▶ [YOUR ASSIGNMENT]:
Print the data that follows exactly as it stands, from its first line through the line containing "structure tokens, strides", and stop there.

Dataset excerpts

# # #

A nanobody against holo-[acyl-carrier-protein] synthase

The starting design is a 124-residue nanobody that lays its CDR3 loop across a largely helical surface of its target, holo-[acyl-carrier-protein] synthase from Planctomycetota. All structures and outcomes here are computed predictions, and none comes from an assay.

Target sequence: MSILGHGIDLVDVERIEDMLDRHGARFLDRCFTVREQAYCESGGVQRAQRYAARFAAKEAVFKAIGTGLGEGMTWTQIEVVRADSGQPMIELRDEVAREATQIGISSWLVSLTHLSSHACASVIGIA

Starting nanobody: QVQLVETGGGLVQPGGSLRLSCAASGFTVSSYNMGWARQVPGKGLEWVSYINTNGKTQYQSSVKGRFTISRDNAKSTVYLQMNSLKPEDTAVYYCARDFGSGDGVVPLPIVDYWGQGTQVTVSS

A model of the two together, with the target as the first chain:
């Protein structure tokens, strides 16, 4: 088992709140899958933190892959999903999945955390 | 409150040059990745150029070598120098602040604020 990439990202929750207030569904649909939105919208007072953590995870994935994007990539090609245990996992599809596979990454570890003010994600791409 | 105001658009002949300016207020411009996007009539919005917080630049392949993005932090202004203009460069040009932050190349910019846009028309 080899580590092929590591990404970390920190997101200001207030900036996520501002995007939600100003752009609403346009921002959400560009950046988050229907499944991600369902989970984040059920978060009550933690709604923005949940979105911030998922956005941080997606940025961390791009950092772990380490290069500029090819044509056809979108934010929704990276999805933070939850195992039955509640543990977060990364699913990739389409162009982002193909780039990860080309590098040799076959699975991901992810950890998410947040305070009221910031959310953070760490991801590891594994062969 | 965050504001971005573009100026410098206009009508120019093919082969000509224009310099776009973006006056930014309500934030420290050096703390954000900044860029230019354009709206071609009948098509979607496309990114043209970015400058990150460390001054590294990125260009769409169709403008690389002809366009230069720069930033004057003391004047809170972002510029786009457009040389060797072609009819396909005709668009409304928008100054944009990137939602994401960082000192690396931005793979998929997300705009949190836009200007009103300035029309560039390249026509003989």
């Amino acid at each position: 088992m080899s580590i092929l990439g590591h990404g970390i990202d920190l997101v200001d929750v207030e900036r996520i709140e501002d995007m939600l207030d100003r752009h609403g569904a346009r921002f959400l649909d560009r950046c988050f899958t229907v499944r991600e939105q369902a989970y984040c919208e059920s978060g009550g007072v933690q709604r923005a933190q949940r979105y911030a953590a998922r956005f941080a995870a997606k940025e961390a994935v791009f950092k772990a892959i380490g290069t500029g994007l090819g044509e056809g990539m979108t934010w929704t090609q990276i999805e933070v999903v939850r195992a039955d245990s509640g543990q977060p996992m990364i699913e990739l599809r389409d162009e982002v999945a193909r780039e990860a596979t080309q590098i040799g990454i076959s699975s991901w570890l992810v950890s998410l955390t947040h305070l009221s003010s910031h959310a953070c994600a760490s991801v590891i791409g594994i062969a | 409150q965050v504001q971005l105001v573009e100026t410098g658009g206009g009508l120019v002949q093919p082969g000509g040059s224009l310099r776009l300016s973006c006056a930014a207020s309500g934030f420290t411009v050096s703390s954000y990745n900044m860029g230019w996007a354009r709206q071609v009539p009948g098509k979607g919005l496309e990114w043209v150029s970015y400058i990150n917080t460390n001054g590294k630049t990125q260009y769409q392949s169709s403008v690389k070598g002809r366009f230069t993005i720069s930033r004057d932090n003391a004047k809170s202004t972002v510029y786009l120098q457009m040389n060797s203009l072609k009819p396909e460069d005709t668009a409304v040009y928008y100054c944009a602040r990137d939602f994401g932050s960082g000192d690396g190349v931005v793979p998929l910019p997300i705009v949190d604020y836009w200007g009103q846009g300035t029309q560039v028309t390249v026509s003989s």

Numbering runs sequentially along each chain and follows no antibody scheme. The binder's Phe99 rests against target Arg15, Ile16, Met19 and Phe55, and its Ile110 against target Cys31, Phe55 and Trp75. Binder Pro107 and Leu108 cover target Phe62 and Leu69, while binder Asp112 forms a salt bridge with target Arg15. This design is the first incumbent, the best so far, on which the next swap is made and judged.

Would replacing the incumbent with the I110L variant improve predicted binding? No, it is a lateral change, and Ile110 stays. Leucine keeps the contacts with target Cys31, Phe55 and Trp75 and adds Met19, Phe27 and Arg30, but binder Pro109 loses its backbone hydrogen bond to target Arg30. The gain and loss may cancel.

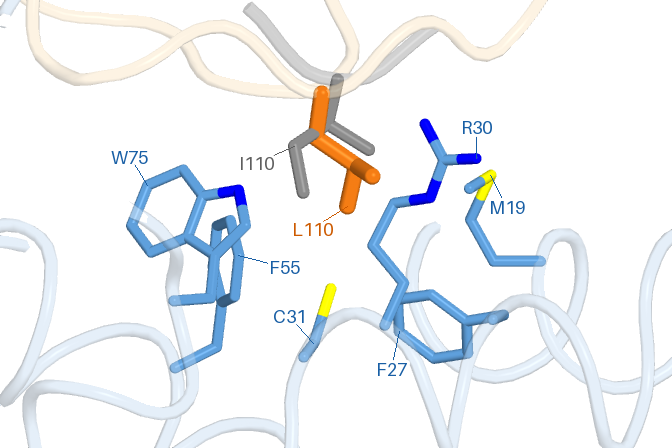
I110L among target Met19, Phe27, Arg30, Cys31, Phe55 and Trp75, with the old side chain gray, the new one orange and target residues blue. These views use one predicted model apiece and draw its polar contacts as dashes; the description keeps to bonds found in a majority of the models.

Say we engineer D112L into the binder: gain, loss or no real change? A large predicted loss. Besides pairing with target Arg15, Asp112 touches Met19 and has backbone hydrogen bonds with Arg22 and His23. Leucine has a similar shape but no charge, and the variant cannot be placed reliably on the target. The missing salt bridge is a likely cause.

# # #

▶ [RESULT]:
A nanobody against holo-[acyl-carrier-protein] synthase

The starting design is a 124-residue nanobody that lays its CDR3 loop across a largely helical surface of its target, holo-[acyl-carrier-protein] synthase from Planctomycetota. All structures and outcomes here are computed predictions, and none comes from an assay.

Target sequence: MSILGHGIDLVDVERIEDMLDRHGARFLDRCFTVREQAYCESGGVQRAQRYAARFAAKEAVFKAIGTGLGEGMTWTQIEVVRADSGQPMIELRDEVAREATQIGISSWLVSLTHLSSHACASVIGIA

Starting nanobody: QVQLVETGGGLVQPGGSLRLSCAASGFTVSSYNMGWARQVPGKGLEWVSYINTNGKTQYQSSVKGRFTISRDNAKSTVYLQMNSLKPEDTAVYYCARDFGSGDGVVPLPIVDYWGQGTQVTVSS

A model of the two together, with the target as the first chain:
């Protein structure tokens, strides 16, 4: 088992709140899958933190892959999903999945955390 | 409150040059990745150029070598120098602040604020 990439990202929750207030569904649909939105919208007072953590995870994935994007990539090609245990996992599809596979990454570890003010994600791409 | 105001658009002949300016207020411009996007009539919005917080630049392949993005932090202004203009460069040009932050190349910019846009028309 080899580590092929590591990404970390920190997101200001207030900036996520501002995007939600100003752009609403346009921002959400560009950046988050229907499944991600369902989970984040059920978060009550933690709604923005949940979105911030998922956005941080997606940025961390791009950092772990380490290069500029090819044509056809979108934010929704990276999805933070939850195992039955509640543990977060990364699913990739389409162009982002193909780039990860080309590098040799076959699975991901992810950890998410947040305070009221910031959310953070760490991801590891594994062969 | 965050504001971005573009100026410098206009009508120019093919082969000509224009310099776009973006006056930014309500934030420290050096703390954000900044860029230019354009709206071609009948098509979607496309990114043209970015400058990150460390001054590294990125260009769409169709403008690389002809366009230069720069930033004057003391004047809170972002510029786009457009040389060797072609009819396909005709668009409304928008100054944009990137939602994401960082000192690396931005793979998929997300705009949190836009200007009103300035029309560039390249026509003989």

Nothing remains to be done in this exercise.